**Problem to solve**
How many lines in the entries below contain "reaches"? Answer with the number only.

•••

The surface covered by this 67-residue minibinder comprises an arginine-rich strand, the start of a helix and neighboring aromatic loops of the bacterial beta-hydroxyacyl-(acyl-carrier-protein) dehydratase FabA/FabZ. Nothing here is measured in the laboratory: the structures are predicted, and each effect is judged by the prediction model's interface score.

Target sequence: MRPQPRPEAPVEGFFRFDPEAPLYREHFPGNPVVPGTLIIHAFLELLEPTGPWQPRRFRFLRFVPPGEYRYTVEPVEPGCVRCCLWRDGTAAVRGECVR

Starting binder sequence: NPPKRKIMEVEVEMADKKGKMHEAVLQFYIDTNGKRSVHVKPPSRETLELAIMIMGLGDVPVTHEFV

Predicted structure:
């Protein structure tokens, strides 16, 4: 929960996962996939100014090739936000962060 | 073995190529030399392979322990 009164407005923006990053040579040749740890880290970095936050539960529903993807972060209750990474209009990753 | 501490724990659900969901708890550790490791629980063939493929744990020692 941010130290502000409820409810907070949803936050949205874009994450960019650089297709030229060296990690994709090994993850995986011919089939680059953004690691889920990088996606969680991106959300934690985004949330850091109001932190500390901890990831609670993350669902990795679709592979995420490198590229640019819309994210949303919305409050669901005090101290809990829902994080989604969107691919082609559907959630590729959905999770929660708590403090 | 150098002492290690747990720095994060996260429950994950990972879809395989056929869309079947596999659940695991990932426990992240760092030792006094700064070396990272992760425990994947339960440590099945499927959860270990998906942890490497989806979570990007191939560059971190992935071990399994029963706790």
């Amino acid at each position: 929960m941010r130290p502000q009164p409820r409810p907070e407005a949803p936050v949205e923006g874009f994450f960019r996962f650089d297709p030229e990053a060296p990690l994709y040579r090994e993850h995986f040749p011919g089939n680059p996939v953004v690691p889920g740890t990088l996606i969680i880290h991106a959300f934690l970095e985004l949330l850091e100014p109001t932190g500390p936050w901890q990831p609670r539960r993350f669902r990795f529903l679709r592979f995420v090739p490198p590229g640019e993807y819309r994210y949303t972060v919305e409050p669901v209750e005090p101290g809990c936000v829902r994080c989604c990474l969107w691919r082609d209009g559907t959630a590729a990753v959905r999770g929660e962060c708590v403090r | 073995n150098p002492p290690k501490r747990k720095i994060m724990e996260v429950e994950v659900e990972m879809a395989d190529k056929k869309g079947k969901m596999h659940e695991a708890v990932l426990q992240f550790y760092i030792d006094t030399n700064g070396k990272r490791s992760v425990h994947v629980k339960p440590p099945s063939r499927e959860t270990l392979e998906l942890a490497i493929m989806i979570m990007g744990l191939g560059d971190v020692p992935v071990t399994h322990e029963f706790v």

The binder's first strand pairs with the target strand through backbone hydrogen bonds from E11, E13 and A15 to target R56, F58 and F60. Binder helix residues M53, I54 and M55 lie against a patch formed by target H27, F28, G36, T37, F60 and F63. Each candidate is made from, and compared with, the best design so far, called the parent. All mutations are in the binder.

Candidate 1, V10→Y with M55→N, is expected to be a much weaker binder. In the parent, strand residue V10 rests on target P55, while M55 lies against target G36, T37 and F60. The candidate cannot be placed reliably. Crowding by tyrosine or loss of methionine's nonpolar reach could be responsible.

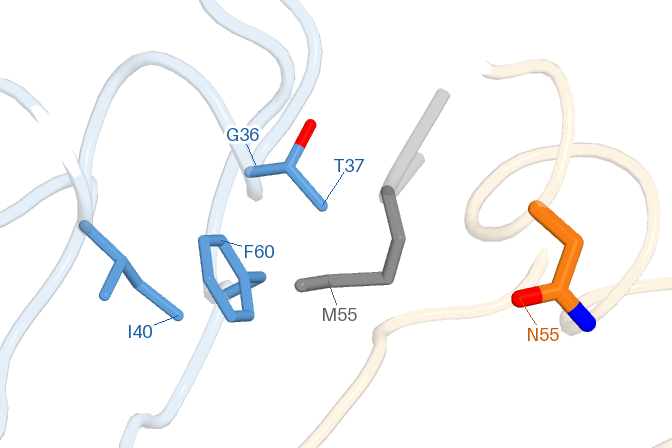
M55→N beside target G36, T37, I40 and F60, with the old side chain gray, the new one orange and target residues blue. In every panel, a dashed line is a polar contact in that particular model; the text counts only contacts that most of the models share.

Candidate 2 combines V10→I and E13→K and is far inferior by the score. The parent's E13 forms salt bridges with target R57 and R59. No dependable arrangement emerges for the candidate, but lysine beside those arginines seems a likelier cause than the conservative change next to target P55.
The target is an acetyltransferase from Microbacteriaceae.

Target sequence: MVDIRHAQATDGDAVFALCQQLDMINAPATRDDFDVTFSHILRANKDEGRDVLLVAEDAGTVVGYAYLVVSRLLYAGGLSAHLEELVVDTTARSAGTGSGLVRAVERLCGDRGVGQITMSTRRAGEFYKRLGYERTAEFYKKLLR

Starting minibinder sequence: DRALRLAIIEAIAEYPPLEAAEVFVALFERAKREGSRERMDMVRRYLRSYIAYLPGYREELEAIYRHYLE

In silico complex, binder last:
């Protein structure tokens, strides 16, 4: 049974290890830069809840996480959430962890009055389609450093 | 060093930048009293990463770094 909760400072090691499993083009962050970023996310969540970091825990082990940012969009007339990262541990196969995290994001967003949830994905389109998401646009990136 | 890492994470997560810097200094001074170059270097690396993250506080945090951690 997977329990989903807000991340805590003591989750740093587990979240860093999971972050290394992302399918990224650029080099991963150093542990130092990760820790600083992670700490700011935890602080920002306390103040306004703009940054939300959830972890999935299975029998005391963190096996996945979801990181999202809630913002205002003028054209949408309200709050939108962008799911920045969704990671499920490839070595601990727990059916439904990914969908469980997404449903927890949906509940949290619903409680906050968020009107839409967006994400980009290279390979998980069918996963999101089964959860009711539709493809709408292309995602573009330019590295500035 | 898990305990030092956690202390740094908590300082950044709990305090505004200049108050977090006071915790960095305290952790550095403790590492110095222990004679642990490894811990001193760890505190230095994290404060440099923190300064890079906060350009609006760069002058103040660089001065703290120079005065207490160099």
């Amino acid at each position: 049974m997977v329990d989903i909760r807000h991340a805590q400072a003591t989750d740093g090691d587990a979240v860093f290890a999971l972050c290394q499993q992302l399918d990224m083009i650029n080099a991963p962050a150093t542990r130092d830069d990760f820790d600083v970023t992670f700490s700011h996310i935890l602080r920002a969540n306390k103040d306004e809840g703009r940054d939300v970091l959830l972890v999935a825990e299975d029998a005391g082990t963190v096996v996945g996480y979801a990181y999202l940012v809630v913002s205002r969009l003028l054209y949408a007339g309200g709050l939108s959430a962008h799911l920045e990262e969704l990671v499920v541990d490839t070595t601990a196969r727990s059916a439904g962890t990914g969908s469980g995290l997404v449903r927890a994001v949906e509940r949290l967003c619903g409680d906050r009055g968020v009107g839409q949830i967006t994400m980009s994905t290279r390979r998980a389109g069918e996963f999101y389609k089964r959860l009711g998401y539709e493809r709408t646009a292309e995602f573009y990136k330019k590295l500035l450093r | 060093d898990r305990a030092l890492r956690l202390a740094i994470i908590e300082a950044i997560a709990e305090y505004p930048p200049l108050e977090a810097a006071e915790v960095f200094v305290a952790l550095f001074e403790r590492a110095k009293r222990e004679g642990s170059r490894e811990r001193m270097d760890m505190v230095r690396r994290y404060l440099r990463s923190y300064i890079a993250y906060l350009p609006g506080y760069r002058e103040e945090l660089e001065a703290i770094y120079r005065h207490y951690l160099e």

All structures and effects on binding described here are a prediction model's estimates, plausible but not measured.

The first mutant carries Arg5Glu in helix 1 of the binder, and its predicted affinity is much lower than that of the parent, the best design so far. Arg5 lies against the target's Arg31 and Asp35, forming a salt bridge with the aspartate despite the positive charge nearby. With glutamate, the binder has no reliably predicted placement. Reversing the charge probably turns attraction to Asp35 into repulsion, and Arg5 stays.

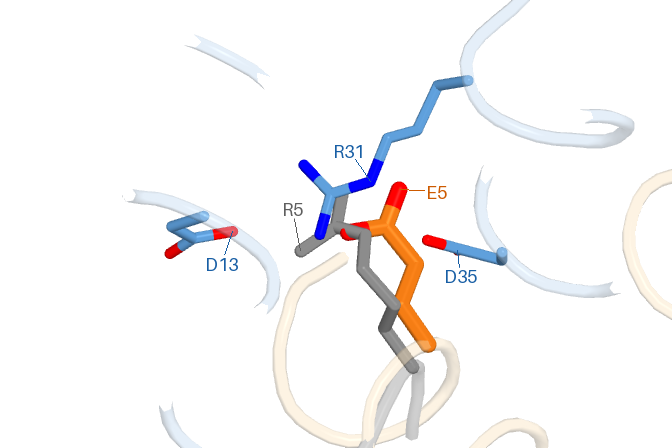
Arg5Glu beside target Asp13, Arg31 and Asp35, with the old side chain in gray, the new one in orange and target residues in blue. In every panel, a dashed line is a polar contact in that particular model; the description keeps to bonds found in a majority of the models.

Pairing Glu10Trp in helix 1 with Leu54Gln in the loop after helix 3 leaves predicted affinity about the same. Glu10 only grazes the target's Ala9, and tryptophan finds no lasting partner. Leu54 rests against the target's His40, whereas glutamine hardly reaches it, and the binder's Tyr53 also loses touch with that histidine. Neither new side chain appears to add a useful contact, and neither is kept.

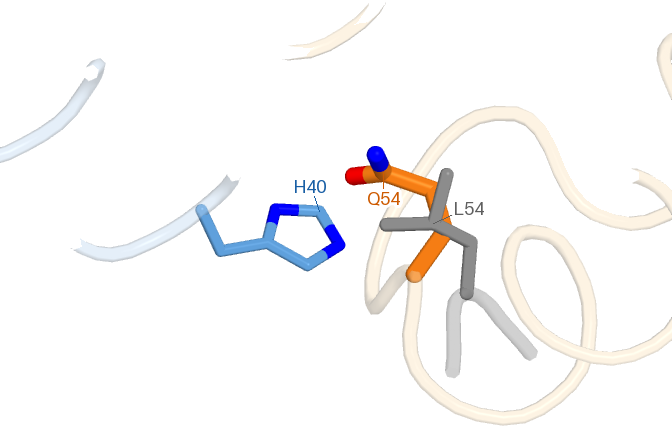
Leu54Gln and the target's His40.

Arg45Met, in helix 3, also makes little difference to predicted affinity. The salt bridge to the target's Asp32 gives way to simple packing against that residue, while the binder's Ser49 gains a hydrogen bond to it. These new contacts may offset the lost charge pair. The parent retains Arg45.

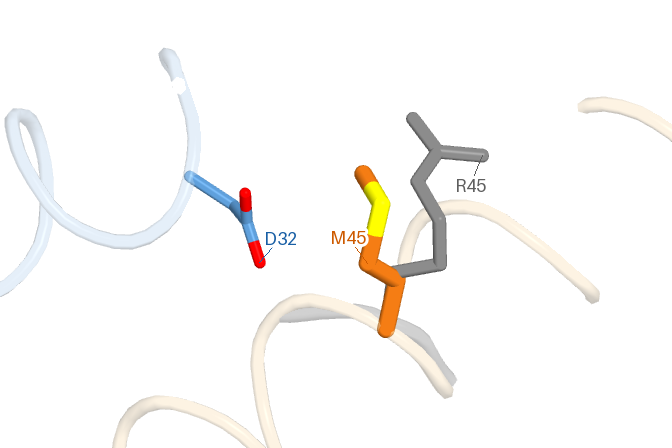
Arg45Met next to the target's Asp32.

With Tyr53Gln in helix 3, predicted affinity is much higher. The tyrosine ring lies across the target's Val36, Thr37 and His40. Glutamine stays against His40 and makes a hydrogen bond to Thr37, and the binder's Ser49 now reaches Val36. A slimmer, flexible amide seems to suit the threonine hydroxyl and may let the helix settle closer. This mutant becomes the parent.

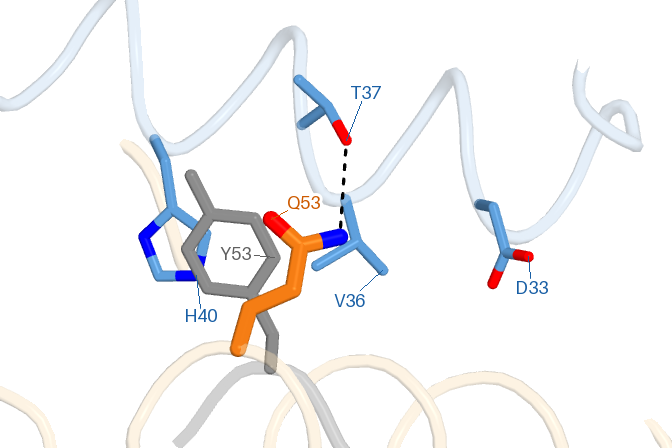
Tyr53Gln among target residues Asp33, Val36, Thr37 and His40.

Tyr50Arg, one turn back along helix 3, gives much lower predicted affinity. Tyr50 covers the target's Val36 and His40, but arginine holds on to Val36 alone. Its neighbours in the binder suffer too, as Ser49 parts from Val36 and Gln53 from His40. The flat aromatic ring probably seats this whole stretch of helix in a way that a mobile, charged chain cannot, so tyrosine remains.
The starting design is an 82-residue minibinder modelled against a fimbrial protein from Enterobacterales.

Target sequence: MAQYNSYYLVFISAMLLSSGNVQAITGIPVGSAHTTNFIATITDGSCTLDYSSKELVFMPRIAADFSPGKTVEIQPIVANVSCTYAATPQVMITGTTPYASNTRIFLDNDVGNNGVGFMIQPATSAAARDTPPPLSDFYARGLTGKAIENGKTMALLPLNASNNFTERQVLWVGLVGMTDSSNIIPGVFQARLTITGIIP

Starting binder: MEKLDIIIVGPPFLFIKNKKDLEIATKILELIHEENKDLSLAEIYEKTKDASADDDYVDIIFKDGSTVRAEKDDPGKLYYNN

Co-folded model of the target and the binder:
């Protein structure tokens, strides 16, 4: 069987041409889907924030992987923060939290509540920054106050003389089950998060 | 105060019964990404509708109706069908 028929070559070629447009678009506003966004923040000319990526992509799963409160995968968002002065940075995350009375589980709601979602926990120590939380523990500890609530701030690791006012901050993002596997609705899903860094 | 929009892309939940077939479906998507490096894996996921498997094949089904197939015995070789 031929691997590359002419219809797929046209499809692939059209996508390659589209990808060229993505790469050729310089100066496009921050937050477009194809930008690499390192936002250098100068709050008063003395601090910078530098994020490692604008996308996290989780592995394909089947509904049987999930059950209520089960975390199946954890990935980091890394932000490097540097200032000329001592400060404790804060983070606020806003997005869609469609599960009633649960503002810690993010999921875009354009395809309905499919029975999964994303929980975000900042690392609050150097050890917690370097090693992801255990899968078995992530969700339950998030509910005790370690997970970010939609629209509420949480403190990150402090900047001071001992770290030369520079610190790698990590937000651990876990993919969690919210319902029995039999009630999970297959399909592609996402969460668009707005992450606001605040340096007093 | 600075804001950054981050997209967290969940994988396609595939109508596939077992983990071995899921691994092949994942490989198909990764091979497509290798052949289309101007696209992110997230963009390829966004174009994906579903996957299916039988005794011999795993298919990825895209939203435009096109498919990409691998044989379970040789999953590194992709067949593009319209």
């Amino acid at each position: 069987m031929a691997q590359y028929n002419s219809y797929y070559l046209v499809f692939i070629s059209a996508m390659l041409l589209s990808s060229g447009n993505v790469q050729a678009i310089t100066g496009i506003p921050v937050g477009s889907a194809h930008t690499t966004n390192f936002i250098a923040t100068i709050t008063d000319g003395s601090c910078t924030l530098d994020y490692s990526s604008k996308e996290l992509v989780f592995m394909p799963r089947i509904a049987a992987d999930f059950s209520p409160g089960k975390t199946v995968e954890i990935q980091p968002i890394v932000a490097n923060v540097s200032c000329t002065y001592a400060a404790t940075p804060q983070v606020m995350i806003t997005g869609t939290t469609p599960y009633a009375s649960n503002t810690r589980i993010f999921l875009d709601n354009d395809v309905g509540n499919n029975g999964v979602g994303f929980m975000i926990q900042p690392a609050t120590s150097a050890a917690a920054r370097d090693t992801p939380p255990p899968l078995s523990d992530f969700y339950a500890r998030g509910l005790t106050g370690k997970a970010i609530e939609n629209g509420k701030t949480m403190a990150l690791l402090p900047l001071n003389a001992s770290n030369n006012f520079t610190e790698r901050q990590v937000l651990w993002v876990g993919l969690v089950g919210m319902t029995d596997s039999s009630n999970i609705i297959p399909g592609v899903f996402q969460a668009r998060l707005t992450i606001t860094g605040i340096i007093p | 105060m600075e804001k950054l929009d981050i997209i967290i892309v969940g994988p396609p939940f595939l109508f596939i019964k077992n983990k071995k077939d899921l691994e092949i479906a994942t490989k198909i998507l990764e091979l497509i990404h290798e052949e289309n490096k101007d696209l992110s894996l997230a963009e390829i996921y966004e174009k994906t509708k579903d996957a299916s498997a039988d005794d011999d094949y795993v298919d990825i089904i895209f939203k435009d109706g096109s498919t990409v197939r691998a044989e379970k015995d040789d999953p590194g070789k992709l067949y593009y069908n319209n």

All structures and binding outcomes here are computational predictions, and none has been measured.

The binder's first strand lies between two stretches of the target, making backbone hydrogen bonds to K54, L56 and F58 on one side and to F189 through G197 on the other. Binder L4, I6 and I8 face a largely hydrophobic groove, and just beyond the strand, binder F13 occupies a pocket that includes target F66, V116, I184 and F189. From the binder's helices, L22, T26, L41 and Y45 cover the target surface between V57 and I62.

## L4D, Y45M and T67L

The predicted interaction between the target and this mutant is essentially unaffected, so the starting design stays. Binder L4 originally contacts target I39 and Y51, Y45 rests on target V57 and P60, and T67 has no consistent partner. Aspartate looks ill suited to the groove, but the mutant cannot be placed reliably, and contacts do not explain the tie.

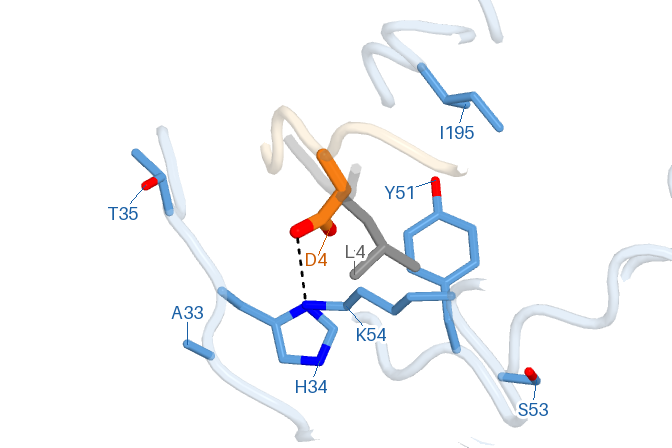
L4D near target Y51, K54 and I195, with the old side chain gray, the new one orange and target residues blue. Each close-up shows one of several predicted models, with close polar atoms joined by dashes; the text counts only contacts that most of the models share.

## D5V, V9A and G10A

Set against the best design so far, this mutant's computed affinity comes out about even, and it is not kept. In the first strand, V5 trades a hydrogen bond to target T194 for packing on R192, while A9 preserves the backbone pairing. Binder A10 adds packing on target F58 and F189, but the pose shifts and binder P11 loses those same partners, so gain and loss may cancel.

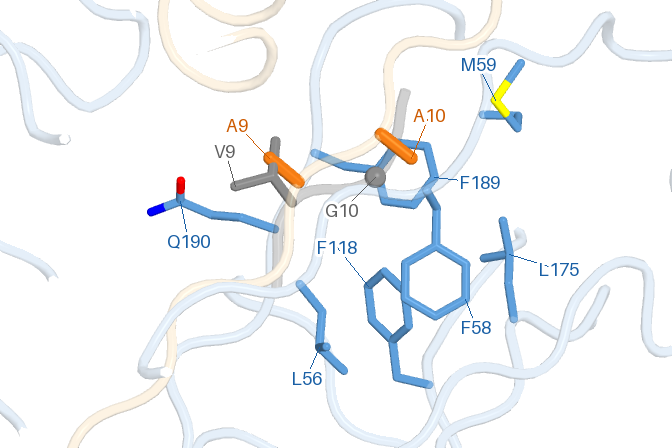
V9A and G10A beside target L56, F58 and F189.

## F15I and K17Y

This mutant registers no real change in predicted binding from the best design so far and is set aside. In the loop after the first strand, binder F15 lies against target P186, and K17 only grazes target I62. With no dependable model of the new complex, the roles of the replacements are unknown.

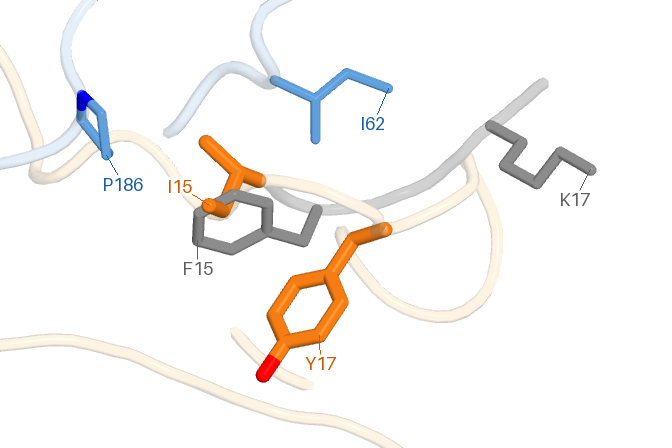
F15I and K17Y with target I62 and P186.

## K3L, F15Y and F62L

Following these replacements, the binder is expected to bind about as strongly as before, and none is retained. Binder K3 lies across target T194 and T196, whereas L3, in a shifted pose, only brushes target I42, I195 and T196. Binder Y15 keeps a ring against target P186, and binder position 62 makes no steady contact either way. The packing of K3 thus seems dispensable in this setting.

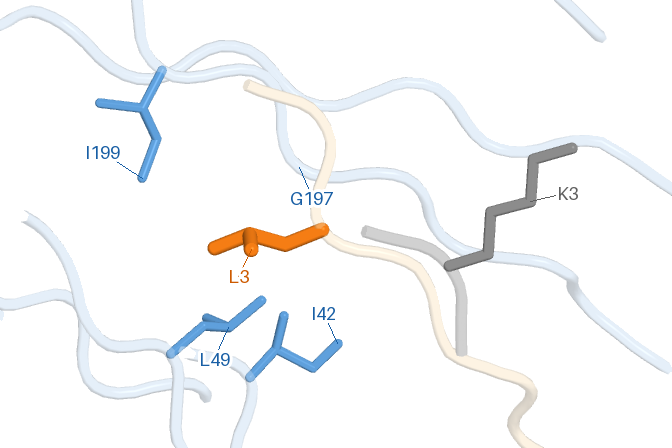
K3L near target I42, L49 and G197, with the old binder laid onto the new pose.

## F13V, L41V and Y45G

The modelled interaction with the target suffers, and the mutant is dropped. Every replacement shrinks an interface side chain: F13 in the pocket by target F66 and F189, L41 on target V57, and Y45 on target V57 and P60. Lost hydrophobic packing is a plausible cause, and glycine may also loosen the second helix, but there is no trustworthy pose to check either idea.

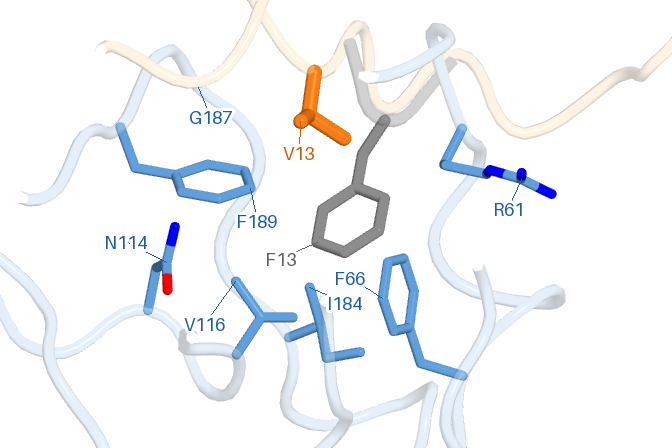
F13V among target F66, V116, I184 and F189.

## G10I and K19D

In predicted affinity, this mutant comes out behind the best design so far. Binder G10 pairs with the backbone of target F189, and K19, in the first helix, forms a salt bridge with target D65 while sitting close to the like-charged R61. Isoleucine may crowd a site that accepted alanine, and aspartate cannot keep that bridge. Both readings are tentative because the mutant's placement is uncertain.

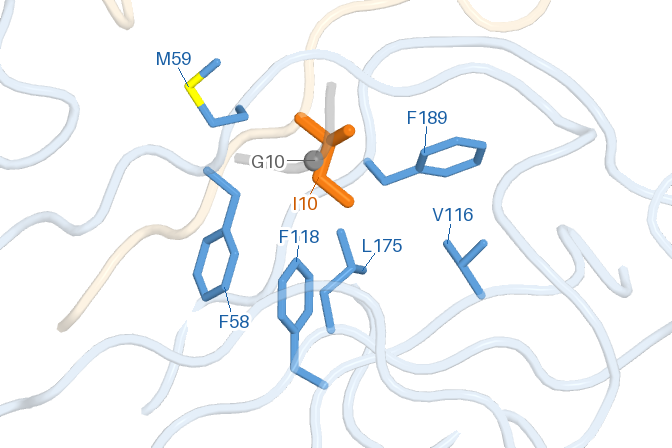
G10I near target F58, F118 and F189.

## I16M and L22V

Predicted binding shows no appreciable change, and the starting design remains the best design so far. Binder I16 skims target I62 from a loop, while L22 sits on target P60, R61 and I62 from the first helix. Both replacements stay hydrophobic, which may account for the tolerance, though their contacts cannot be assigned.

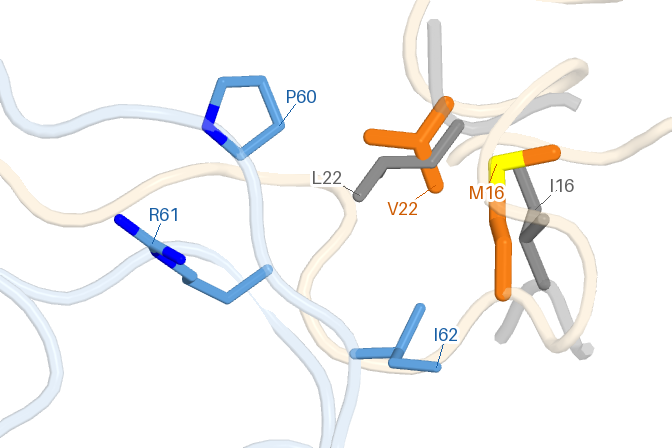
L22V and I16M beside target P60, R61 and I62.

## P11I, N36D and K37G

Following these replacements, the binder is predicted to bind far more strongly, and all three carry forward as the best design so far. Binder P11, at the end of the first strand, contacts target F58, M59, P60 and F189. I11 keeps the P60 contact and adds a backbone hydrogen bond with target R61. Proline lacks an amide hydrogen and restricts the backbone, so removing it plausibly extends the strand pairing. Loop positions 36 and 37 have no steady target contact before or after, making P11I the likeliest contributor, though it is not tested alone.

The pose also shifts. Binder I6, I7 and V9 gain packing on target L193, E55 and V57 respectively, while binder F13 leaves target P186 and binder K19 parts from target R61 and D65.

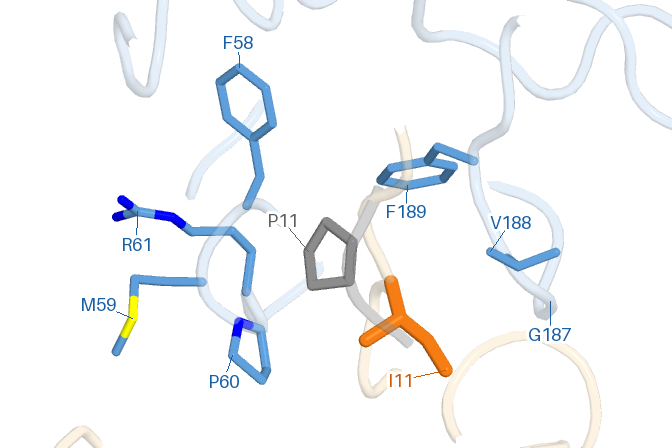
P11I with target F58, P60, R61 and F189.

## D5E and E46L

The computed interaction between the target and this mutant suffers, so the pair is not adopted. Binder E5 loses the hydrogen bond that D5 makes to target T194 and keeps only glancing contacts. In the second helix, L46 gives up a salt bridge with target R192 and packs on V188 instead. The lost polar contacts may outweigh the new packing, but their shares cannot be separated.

•••

**Response to the exercise**
2